_Data excerpts_
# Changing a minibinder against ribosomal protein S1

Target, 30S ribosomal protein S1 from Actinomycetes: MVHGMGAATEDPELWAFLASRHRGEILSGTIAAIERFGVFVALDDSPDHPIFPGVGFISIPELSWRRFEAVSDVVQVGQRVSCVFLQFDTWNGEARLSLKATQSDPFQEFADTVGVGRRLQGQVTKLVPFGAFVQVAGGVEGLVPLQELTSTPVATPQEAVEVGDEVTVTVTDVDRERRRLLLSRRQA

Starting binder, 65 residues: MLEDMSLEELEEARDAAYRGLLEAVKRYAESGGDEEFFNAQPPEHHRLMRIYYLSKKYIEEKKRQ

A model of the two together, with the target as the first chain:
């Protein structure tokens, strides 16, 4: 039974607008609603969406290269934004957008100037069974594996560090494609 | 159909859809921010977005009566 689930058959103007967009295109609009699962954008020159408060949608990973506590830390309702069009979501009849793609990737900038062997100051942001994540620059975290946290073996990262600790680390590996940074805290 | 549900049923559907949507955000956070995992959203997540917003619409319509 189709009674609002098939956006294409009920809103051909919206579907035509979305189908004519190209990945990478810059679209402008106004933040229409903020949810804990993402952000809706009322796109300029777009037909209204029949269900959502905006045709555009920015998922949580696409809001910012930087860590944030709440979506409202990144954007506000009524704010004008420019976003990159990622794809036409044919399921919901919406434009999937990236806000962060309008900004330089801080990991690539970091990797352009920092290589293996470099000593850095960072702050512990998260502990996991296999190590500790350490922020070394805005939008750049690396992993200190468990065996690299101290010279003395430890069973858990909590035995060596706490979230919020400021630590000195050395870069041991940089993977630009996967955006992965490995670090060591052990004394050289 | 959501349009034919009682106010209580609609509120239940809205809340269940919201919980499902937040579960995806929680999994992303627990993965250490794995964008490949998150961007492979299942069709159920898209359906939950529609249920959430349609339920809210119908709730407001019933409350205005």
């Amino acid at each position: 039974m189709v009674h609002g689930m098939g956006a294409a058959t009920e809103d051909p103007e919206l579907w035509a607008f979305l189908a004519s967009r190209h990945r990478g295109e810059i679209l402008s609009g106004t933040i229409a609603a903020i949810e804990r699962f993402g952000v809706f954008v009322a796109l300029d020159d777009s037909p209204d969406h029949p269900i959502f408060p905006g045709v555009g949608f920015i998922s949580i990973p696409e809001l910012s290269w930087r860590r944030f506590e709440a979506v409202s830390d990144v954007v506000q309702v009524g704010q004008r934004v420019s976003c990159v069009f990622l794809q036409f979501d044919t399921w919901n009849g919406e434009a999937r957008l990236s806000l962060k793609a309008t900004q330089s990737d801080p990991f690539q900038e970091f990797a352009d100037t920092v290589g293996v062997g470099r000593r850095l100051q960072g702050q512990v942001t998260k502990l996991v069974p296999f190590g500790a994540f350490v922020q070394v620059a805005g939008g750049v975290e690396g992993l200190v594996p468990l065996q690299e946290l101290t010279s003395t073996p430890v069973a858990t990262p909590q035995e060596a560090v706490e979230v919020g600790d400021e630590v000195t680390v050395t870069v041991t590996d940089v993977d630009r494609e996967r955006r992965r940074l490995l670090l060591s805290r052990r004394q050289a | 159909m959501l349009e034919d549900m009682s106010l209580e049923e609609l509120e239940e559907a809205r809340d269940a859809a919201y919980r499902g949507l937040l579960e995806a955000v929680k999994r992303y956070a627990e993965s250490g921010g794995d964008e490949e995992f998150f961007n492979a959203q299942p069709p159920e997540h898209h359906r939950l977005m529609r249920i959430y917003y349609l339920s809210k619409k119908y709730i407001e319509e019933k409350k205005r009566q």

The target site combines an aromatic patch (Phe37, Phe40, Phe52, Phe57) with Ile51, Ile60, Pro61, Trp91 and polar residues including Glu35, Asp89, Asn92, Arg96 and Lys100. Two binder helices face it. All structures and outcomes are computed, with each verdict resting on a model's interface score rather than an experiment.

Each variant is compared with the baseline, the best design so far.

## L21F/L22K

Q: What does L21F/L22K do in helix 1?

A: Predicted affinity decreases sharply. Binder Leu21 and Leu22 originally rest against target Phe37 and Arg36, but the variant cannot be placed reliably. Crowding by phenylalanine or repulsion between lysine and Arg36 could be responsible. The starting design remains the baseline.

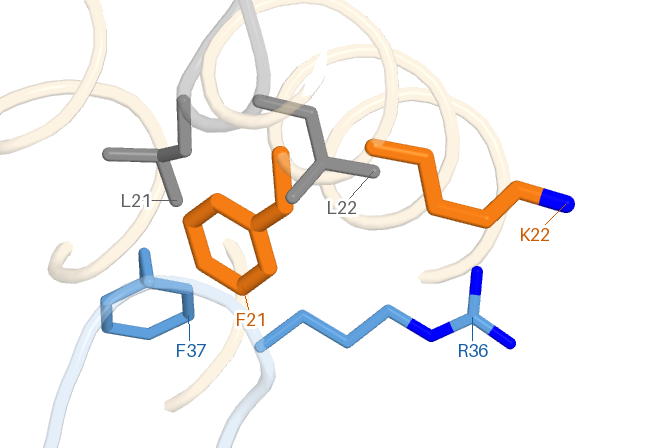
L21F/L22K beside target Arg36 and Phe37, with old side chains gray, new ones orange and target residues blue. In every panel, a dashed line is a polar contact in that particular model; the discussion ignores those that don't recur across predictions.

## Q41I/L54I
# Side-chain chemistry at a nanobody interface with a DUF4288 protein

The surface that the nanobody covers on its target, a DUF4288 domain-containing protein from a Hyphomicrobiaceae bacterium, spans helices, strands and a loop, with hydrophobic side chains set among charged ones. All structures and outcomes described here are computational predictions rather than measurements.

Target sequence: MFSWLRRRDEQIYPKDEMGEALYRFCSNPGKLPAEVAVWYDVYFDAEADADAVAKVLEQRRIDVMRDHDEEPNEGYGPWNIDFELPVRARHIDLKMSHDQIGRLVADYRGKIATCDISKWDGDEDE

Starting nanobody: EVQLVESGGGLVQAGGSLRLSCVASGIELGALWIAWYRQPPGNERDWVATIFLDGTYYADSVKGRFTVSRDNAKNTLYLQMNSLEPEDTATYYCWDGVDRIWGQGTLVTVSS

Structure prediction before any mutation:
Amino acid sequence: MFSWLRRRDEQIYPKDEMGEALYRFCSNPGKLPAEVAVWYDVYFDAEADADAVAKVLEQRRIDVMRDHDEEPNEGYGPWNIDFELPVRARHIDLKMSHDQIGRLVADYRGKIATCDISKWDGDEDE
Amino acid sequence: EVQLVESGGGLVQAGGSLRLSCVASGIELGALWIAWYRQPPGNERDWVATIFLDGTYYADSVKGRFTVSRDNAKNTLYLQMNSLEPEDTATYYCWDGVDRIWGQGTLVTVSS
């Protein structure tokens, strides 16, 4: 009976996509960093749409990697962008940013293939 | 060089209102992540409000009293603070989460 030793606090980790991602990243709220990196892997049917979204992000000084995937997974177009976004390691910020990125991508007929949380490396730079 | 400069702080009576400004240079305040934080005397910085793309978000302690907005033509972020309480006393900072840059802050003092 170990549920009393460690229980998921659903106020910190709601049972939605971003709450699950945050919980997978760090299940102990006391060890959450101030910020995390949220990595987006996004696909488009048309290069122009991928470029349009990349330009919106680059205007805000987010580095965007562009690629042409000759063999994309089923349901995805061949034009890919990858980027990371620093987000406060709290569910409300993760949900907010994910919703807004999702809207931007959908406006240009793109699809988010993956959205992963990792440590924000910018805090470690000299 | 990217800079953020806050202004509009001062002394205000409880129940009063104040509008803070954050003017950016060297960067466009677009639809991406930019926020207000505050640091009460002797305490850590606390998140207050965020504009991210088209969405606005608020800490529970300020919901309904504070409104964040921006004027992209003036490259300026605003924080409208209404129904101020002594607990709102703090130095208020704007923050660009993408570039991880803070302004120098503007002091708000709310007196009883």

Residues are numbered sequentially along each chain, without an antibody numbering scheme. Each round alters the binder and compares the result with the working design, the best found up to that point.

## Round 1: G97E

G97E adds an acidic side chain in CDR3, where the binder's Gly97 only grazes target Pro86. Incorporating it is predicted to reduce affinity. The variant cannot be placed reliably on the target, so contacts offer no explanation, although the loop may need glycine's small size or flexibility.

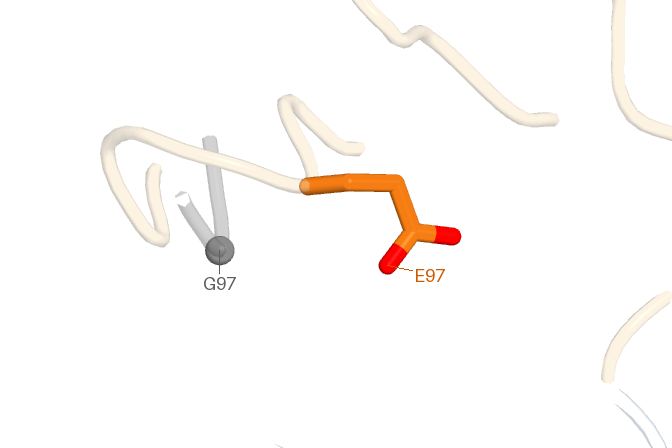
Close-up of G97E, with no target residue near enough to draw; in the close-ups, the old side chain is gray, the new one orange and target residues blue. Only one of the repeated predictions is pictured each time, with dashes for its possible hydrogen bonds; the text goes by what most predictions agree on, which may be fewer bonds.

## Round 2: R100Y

_WORK ITEM_
Copy each line of the records above without change, but do not include any picture.

_WRITTEN RESPONSE_
# Changing a minibinder against ribosomal protein S1

Target, 30S ribosomal protein S1 from Actinomycetes: MVHGMGAATEDPELWAFLASRHRGEILSGTIAAIERFGVFVALDDSPDHPIFPGVGFISIPELSWRRFEAVSDVVQVGQRVSCVFLQFDTWNGEARLSLKATQSDPFQEFADTVGVGRRLQGQVTKLVPFGAFVQVAGGVEGLVPLQELTSTPVATPQEAVEVGDEVTVTVTDVDRERRRLLLSRRQA

Starting binder, 65 residues: MLEDMSLEELEEARDAAYRGLLEAVKRYAESGGDEEFFNAQPPEHHRLMRIYYLSKKYIEEKKRQ

A model of the two together, with the target as the first chain:
């Protein structure tokens, strides 16, 4: 039974607008609603969406290269934004957008100037069974594996560090494609 | 159909859809921010977005009566 689930058959103007967009295109609009699962954008020159408060949608990973506590830390309702069009979501009849793609990737900038062997100051942001994540620059975290946290073996990262600790680390590996940074805290 | 549900049923559907949507955000956070995992959203997540917003619409319509 189709009674609002098939956006294409009920809103051909919206579907035509979305189908004519190209990945990478810059679209402008106004933040229409903020949810804990993402952000809706009322796109300029777009037909209204029949269900959502905006045709555009920015998922949580696409809001910012930087860590944030709440979506409202990144954007506000009524704010004008420019976003990159990622794809036409044919399921919901919406434009999937990236806000962060309008900004330089801080990991690539970091990797352009920092290589293996470099000593850095960072702050512990998260502990996991296999190590500790350490922020070394805005939008750049690396992993200190468990065996690299101290010279003395430890069973858990909590035995060596706490979230919020400021630590000195050395870069041991940089993977630009996967955006992965490995670090060591052990004394050289 | 959501349009034919009682106010209580609609509120239940809205809340269940919201919980499902937040579960995806929680999994992303627990993965250490794995964008490949998150961007492979299942069709159920898209359906939950529609249920959430349609339920809210119908709730407001019933409350205005």
């Amino acid at each position: 039974m189709v009674h609002g689930m098939g956006a294409a058959t009920e809103d051909p103007e919206l579907w035509a607008f979305l189908a004519s967009r190209h990945r990478g295109e810059i679209l402008s609009g106004t933040i229409a609603a903020i949810e804990r699962f993402g952000v809706f954008v009322a796109l300029d020159d777009s037909p209204d969406h029949p269900i959502f408060p905006g045709v555009g949608f920015i998922s949580i990973p696409e809001l910012s290269w930087r860590r944030f506590e709440a979506v409202s830390d990144v954007v506000q309702v009524g704010q004008r934004v420019s976003c990159v069009f990622l794809q036409f979501d044919t399921w919901n009849g919406e434009a999937r957008l990236s806000l962060k793609a309008t900004q330089s990737d801080p990991f690539q900038e970091f990797a352009d100037t920092v290589g293996v062997g470099r000593r850095l100051q960072g702050q512990v942001t998260k502990l996991v069974p296999f190590g500790a994540f350490v922020q070394v620059a805005g939008g750049v975290e690396g992993l200190v594996p468990l065996q690299e946290l101290t010279s003395t073996p430890v069973a858990t990262p909590q035995e060596a560090v706490e979230v919020g600790d400021e630590v000195t680390v050395t870069v041991t590996d940089v993977d630009r494609e996967r955006r992965r940074l490995l670090l060591s805290r052990r004394q050289a | 159909m959501l349009e034919d549900m009682s106010l209580e049923e609609l509120e239940e559907a809205r809340d269940a859809a919201y919980r499902g949507l937040l579960e995806a955000v929680k999994r992303y956070a627990e993965s250490g921010g794995d964008e490949e995992f998150f961007n492979a959203q299942p069709p159920e997540h898209h359906r939950l977005m529609r249920i959430y917003y349609l339920s809210k619409k119908y709730i407001e319509e019933k409350k205005r009566q």

The target site combines an aromatic patch (Phe37, Phe40, Phe52, Phe57) with Ile51, Ile60, Pro61, Trp91 and polar residues including Glu35, Asp89, Asn92, Arg96 and Lys100. Two binder helices face it. All structures and outcomes are computed, with each verdict resting on a model's interface score rather than an experiment.

Each variant is compared with the baseline, the best design so far.

## L21F/L22K

Q: What does L21F/L22K do in helix 1?

A: Predicted affinity decreases sharply. Binder Leu21 and Leu22 originally rest against target Phe37 and Arg36, but the variant cannot be placed reliably. Crowding by phenylalanine or repulsion between lysine and Arg36 could be responsible. The starting design remains the baseline.

L21F/L22K beside target Arg36 and Phe37, with old side chains gray, new ones orange and target residues blue. In every panel, a dashed line is a polar contact in that particular model; the discussion ignores those that don't recur across predictions.

## Q41I/L54I
# Side-chain chemistry at a nanobody interface with a DUF4288 protein

The surface that the nanobody covers on its target, a DUF4288 domain-containing protein from a Hyphomicrobiaceae bacterium, spans helices, strands and a loop, with hydrophobic side chains set among charged ones. All structures and outcomes described here are computational predictions rather than measurements.

Target sequence: MFSWLRRRDEQIYPKDEMGEALYRFCSNPGKLPAEVAVWYDVYFDAEADADAVAKVLEQRRIDVMRDHDEEPNEGYGPWNIDFELPVRARHIDLKMSHDQIGRLVADYRGKIATCDISKWDGDEDE

Starting nanobody: EVQLVESGGGLVQAGGSLRLSCVASGIELGALWIAWYRQPPGNERDWVATIFLDGTYYADSVKGRFTVSRDNAKNTLYLQMNSLEPEDTATYYCWDGVDRIWGQGTLVTVSS

Structure prediction before any mutation:
Amino acid sequence: MFSWLRRRDEQIYPKDEMGEALYRFCSNPGKLPAEVAVWYDVYFDAEADADAVAKVLEQRRIDVMRDHDEEPNEGYGPWNIDFELPVRARHIDLKMSHDQIGRLVADYRGKIATCDISKWDGDEDE
Amino acid sequence: EVQLVESGGGLVQAGGSLRLSCVASGIELGALWIAWYRQPPGNERDWVATIFLDGTYYADSVKGRFTVSRDNAKNTLYLQMNSLEPEDTATYYCWDGVDRIWGQGTLVTVSS
């Protein structure tokens, strides 16, 4: 009976996509960093749409990697962008940013293939 | 060089209102992540409000009293603070989460 030793606090980790991602990243709220990196892997049917979204992000000084995937997974177009976004390691910020990125991508007929949380490396730079 | 400069702080009576400004240079305040934080005397910085793309978000302690907005033509972020309480006393900072840059802050003092 170990549920009393460690229980998921659903106020910190709601049972939605971003709450699950945050919980997978760090299940102990006391060890959450101030910020995390949220990595987006996004696909488009048309290069122009991928470029349009990349330009919106680059205007805000987010580095965007562009690629042409000759063999994309089923349901995805061949034009890919990858980027990371620093987000406060709290569910409300993760949900907010994910919703807004999702809207931007959908406006240009793109699809988010993956959205992963990792440590924000910018805090470690000299 | 990217800079953020806050202004509009001062002394205000409880129940009063104040509008803070954050003017950016060297960067466009677009639809991406930019926020207000505050640091009460002797305490850590606390998140207050965020504009991210088209969405606005608020800490529970300020919901309904504070409104964040921006004027992209003036490259300026605003924080409208209404129904101020002594607990709102703090130095208020704007923050660009993408570039991880803070302004120098503007002091708000709310007196009883």

Residues are numbered sequentially along each chain, without an antibody numbering scheme. Each round alters the binder and compares the result with the working design, the best found up to that point.

## Round 1: G97E

G97E adds an acidic side chain in CDR3, where the binder's Gly97 only grazes target Pro86. Incorporating it is predicted to reduce affinity. The variant cannot be placed reliably on the target, so contacts offer no explanation, although the loop may need glycine's small size or flexibility.

Close-up of G97E, with no target residue near enough to draw; in the close-ups, the old side chain is gray, the new one orange and target residues blue. Only one of the repeated predictions is pictured each time, with dashes for its possible hydrogen bonds; the text goes by what most predictions agree on, which may be fewer bonds.

## Round 2: R100Y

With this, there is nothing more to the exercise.